Originally published by Barron’s | January 14, 2021

Mortgage rates typically rise and fall alongside the 10-year Treasury yield since both are influenced by investor activity in the bond market.

Mortgage rates increased this week from their historic low. Home buyers and owners looking to refinance shouldn’t expect them to go back down.

Bond yields, which have been increasing steadily since mid-August on hopes for further stimulus and optimism that the economy will rebound once a vaccine is distributed, rose swiftly in the new year, with the benchmark 10-year Treasury yield climbing 22 basis points (one-hundredth of a percentage point) to close as high as 1.15% this week.

That could be an indicator that ultralow mortgage rates—which generally move with the 10-year Treasury yield—have reached their bottom.

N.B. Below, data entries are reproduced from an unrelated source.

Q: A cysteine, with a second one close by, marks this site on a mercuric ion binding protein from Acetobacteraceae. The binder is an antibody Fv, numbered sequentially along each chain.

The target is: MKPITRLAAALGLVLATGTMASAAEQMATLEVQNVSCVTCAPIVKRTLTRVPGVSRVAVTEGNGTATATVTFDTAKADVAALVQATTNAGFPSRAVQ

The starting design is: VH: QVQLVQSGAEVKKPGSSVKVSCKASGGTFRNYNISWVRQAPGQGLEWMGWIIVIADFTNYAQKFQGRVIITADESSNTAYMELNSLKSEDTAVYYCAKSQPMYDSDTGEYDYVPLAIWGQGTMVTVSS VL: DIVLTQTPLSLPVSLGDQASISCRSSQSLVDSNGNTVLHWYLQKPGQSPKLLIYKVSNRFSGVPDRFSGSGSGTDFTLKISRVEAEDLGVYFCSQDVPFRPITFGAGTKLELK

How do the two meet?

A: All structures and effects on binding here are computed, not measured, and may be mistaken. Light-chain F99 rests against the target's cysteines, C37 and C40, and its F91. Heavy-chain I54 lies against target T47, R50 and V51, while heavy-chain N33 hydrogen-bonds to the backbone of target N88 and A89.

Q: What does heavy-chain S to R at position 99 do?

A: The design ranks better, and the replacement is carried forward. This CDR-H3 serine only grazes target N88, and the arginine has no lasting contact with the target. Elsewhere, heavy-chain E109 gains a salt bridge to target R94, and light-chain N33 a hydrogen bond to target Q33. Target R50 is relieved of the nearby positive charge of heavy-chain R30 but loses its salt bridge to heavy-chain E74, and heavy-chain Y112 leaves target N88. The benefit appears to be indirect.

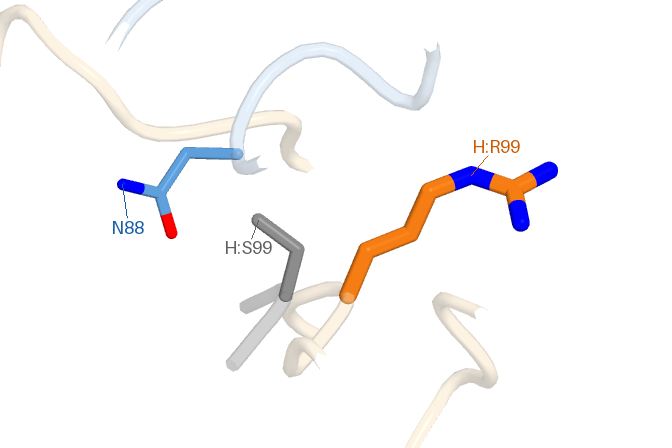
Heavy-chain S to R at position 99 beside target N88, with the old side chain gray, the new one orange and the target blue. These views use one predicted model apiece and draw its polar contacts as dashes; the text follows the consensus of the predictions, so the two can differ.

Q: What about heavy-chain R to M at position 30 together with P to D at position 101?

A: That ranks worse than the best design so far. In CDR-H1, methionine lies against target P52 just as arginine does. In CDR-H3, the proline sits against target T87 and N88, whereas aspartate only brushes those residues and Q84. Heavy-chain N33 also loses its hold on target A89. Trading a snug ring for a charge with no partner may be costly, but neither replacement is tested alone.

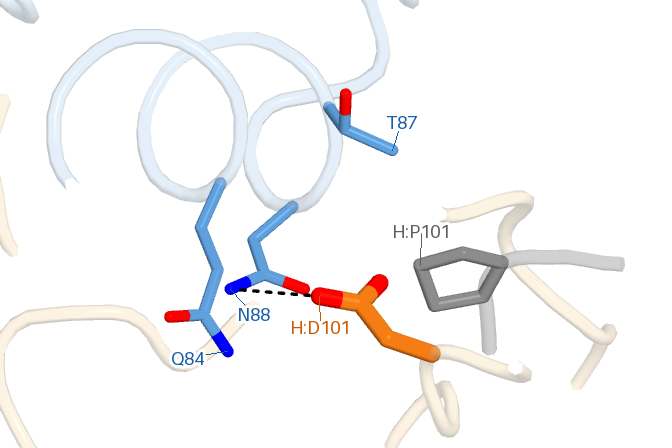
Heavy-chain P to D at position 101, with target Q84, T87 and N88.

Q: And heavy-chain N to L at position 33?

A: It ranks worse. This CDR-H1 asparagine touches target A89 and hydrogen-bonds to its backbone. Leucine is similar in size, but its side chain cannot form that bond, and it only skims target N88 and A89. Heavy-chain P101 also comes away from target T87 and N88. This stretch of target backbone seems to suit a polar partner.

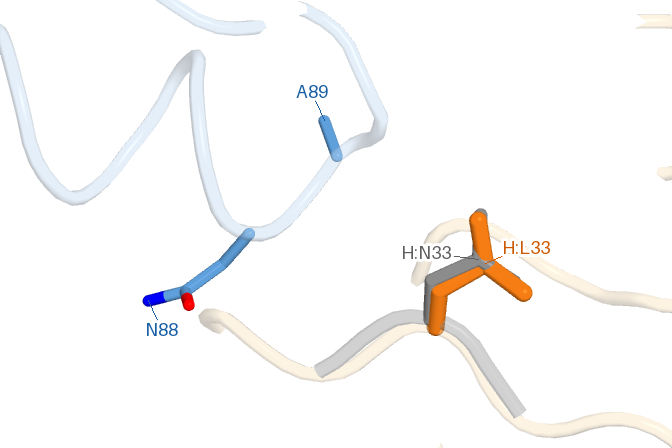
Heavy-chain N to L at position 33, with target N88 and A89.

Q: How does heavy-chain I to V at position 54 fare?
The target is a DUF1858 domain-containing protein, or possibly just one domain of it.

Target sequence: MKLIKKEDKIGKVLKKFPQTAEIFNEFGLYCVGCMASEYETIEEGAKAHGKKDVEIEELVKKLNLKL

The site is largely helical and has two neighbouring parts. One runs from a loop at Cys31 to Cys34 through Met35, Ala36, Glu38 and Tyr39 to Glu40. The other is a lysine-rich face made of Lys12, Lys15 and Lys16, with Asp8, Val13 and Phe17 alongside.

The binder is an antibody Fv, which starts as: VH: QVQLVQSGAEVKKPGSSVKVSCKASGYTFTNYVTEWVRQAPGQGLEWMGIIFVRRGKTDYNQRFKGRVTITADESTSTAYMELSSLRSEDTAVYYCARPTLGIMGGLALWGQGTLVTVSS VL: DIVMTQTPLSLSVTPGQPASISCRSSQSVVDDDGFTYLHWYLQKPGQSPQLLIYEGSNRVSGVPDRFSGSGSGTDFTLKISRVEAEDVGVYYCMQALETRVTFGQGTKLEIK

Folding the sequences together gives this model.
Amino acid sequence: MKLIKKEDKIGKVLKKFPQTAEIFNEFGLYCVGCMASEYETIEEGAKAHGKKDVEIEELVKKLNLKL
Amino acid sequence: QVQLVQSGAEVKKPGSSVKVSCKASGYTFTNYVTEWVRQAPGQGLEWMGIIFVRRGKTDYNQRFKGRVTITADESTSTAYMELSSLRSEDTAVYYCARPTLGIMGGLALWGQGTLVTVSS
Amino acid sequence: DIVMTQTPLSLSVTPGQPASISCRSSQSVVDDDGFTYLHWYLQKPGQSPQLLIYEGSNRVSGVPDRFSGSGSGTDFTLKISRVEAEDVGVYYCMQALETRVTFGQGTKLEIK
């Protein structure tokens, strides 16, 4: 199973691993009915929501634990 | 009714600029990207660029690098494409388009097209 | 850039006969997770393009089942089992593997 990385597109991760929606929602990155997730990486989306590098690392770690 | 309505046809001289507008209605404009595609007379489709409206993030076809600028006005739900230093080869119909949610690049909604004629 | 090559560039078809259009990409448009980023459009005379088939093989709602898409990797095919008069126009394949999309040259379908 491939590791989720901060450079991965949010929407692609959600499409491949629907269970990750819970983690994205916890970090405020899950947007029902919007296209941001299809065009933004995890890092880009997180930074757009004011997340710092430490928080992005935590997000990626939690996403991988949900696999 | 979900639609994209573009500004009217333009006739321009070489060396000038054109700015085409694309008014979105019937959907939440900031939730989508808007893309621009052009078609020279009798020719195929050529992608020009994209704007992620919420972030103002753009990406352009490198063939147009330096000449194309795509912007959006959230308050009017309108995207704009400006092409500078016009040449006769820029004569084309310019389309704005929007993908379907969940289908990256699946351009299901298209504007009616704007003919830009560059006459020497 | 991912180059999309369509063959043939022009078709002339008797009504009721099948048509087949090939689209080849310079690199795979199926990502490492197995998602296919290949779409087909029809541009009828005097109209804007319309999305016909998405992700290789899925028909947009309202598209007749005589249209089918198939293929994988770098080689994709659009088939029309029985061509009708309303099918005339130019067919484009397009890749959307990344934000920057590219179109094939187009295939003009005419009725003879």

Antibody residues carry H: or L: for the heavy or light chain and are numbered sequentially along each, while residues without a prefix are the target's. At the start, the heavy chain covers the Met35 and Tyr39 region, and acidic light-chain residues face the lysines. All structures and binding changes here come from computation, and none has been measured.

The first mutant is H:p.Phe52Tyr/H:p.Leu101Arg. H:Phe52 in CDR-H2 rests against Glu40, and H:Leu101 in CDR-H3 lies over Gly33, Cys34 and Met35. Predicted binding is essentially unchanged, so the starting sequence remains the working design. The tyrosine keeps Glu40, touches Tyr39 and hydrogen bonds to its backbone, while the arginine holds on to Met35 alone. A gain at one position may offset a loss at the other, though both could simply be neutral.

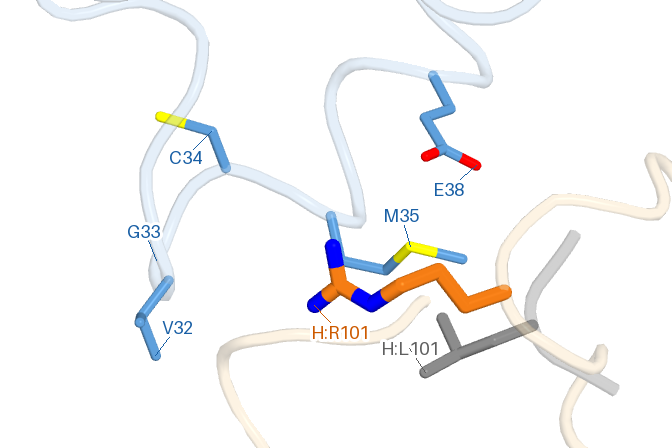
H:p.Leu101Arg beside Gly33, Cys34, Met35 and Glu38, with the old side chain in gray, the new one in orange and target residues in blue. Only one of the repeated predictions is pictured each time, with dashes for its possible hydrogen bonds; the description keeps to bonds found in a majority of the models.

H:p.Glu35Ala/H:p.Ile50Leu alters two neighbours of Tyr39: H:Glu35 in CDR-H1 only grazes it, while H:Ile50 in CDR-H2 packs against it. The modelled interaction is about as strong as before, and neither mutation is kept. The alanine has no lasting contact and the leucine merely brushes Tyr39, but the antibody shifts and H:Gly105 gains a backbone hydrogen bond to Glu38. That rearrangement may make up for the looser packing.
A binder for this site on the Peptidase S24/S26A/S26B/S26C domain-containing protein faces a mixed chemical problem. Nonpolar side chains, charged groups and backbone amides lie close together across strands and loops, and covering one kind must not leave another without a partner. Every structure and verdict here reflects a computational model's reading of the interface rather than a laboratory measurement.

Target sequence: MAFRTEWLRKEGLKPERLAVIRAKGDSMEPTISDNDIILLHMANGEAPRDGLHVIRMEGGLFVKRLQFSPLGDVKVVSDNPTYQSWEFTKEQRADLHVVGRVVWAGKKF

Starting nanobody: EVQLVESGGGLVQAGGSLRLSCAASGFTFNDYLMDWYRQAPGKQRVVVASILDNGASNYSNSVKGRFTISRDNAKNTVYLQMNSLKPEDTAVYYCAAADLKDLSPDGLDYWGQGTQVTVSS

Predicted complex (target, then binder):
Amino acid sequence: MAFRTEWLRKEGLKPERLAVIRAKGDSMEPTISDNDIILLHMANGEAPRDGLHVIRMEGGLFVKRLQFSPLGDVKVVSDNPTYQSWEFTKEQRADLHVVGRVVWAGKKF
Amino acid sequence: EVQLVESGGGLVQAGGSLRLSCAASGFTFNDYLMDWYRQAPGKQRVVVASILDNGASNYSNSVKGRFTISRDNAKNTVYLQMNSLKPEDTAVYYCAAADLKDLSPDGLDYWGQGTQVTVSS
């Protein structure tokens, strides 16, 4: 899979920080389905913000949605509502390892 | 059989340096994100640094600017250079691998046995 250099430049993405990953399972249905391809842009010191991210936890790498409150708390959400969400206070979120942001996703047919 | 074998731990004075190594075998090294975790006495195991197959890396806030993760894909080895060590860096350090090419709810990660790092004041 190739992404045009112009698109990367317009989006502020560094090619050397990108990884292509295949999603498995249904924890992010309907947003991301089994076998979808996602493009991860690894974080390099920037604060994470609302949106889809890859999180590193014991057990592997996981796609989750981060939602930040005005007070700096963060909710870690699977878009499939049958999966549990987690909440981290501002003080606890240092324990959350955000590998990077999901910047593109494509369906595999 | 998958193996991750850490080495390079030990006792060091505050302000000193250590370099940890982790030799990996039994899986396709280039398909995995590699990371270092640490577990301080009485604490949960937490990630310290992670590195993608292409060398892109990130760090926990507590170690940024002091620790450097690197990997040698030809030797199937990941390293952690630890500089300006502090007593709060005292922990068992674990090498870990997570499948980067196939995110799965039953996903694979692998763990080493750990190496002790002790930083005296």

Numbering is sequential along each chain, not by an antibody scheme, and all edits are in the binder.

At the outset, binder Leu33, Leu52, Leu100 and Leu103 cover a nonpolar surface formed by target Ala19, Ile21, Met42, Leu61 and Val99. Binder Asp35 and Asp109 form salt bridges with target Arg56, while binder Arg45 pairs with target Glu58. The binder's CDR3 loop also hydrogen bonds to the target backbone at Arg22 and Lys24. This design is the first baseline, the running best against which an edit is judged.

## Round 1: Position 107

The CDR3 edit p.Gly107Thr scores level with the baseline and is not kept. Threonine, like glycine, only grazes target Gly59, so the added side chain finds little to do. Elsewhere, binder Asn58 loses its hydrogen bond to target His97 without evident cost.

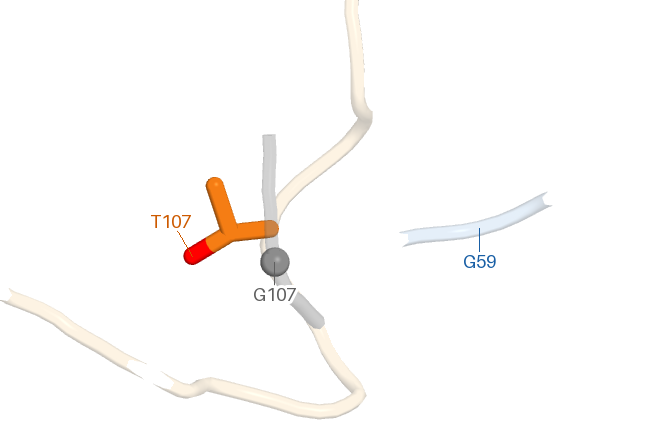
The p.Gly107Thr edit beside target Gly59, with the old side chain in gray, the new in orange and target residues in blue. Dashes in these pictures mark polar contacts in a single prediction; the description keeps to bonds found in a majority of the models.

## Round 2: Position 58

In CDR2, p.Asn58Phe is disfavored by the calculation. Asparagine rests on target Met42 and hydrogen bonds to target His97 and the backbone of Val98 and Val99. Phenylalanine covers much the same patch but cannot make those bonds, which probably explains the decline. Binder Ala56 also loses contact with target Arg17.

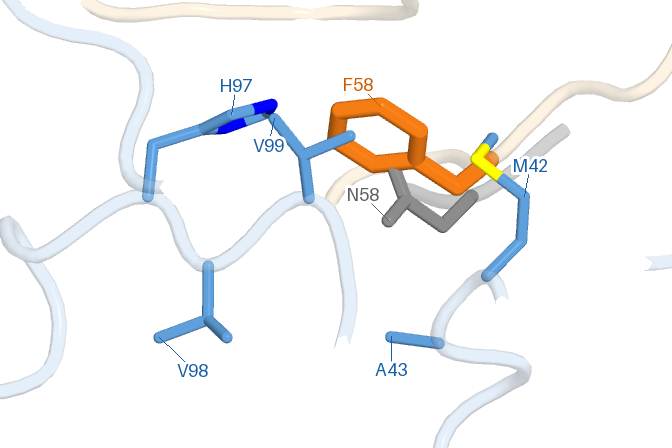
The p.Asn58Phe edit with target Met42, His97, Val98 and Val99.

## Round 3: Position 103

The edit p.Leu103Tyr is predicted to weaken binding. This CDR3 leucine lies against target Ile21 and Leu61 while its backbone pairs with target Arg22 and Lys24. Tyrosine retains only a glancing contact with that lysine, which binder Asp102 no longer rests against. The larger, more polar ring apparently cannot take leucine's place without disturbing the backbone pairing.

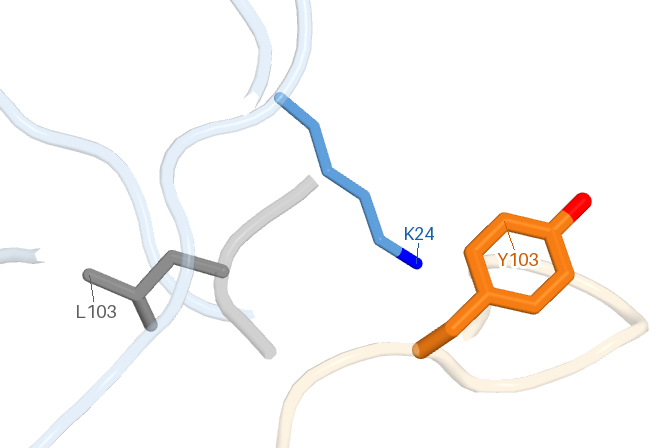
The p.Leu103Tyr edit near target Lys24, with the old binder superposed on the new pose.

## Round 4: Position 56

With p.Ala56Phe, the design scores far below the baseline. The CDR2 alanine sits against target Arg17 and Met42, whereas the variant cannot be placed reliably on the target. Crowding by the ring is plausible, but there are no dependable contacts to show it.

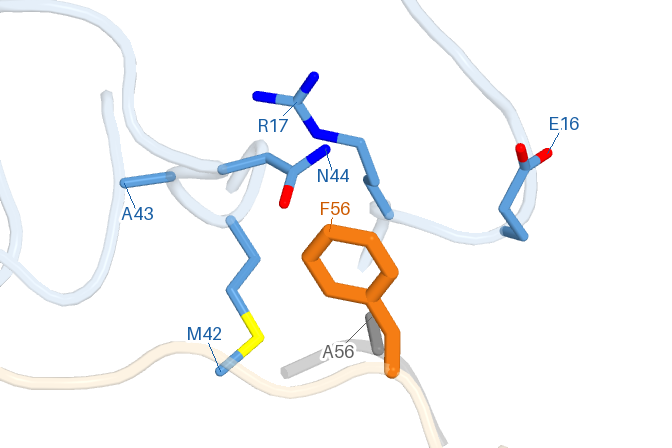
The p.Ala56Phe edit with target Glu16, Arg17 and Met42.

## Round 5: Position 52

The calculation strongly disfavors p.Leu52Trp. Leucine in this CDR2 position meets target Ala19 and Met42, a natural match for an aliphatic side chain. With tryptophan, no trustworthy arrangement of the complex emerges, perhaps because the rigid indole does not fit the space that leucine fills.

Mortgage rates ticked up this week to 2.79% from 2.65% the week prior, Freddie Mac reported Thursday. “As Treasury yields have risen, it is putting pressure on mortgage rates to move up,” Sam Khater, Freddie Mac’s chief economist, said.

“The absolute low in mortgage rates is likely to be over. Expect a slight upward nudge to mortgage rates in the upcoming months.”

—Lawrence Yun, chief economist at the National Association of Realtors

Mortgage rates typically rise and fall alongside the 10-year Treasury yield since both are influenced by investor activity in the bond market. Both mortgage rates and Treasury yields fell to new lows or near all-time lows during the pandemic, with the 30-year fixed mortgage rate averaging about 2.83% in the past six months, according to Freddie Mac data, and the 10-year Treasury yield averaging 0.78%, according to data from the Board of Governors of the Federal Reserve System.

Though both fell during the pandemic, the spread between 10-year Treasury yields and 30-year fixed mortgage rates widened beyond its usual range as a booming refinance market overwhelmed lenders, causing mortgage rates to fall less than yields. As a result, mortgage rates continued to fall even after yields began to rise in August.

Should Treasury yields continue to rise, mortgage rates will probably be done hitting historic lows.